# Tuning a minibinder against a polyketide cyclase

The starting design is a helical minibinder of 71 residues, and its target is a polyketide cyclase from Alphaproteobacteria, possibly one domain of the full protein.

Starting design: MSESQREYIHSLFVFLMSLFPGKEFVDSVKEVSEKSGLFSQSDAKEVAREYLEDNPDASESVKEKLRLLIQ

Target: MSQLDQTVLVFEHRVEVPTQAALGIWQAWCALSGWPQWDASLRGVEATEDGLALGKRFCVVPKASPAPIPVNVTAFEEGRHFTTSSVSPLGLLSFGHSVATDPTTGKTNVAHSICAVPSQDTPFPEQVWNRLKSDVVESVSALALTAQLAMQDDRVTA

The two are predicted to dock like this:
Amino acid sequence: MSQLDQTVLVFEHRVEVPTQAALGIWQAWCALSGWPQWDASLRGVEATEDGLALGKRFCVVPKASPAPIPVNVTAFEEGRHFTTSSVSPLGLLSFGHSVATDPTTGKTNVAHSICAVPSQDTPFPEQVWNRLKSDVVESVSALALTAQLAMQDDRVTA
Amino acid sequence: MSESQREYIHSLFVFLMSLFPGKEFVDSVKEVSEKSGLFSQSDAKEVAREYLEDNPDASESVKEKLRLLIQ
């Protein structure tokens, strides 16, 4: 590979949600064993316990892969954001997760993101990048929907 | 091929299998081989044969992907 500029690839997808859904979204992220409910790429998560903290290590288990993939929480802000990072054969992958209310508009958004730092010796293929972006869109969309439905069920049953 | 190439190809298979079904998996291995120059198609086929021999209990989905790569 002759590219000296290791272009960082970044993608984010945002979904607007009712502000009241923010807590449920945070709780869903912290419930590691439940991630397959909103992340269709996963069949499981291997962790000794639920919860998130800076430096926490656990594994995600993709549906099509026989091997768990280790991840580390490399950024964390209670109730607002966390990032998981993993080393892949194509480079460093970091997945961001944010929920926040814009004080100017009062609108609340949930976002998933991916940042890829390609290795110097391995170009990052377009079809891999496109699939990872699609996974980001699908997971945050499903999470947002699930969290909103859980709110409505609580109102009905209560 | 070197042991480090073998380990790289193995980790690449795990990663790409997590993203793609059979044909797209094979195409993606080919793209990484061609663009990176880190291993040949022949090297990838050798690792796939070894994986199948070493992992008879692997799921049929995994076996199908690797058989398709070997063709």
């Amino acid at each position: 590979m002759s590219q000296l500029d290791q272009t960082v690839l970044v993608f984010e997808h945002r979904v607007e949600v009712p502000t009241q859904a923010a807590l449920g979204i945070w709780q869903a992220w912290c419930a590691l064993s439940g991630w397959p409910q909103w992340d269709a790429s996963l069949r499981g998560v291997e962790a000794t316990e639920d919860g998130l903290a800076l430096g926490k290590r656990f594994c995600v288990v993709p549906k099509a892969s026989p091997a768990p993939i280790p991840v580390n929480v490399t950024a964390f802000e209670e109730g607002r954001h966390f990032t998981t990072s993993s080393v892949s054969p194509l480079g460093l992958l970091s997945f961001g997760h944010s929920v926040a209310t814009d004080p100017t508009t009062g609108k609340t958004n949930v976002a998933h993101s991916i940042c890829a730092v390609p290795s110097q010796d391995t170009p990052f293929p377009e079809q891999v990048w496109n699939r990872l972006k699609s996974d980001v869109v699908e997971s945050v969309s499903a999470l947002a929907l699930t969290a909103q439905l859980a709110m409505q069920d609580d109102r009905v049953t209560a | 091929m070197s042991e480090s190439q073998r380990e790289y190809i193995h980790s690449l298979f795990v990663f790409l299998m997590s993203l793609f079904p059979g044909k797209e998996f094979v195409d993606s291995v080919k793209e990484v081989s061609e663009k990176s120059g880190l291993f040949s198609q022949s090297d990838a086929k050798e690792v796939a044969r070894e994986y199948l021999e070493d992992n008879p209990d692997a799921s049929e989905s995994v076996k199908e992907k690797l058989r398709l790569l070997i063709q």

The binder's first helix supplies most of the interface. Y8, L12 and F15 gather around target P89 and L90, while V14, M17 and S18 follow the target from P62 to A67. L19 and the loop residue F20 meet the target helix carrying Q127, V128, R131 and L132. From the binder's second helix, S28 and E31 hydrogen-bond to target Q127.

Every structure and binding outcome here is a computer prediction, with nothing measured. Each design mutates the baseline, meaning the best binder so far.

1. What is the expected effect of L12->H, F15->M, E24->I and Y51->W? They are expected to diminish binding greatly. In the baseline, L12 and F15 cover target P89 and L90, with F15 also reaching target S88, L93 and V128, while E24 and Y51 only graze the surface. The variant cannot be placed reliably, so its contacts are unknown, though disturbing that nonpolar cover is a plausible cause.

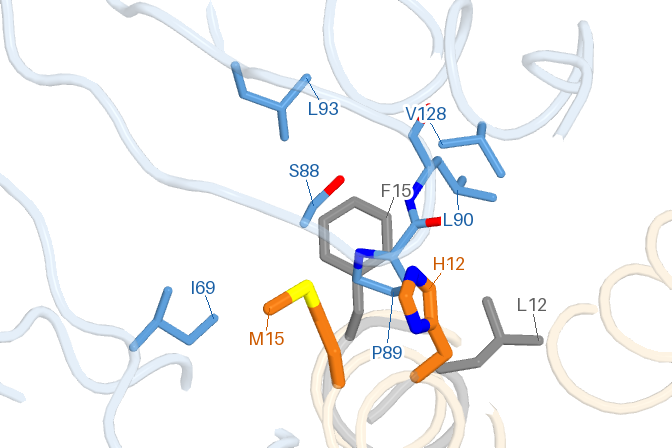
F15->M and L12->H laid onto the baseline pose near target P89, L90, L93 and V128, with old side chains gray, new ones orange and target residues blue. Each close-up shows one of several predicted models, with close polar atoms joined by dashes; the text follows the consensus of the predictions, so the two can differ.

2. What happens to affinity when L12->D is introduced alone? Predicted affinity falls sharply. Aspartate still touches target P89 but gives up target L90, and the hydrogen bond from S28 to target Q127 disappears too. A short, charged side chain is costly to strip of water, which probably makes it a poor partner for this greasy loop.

.....

- ABOUT THIS EXERCISE -
Your reply should be one number: how many lines in the entries above contain the word "sequence".

- RESPONSE TO THIS EXERCISE -
2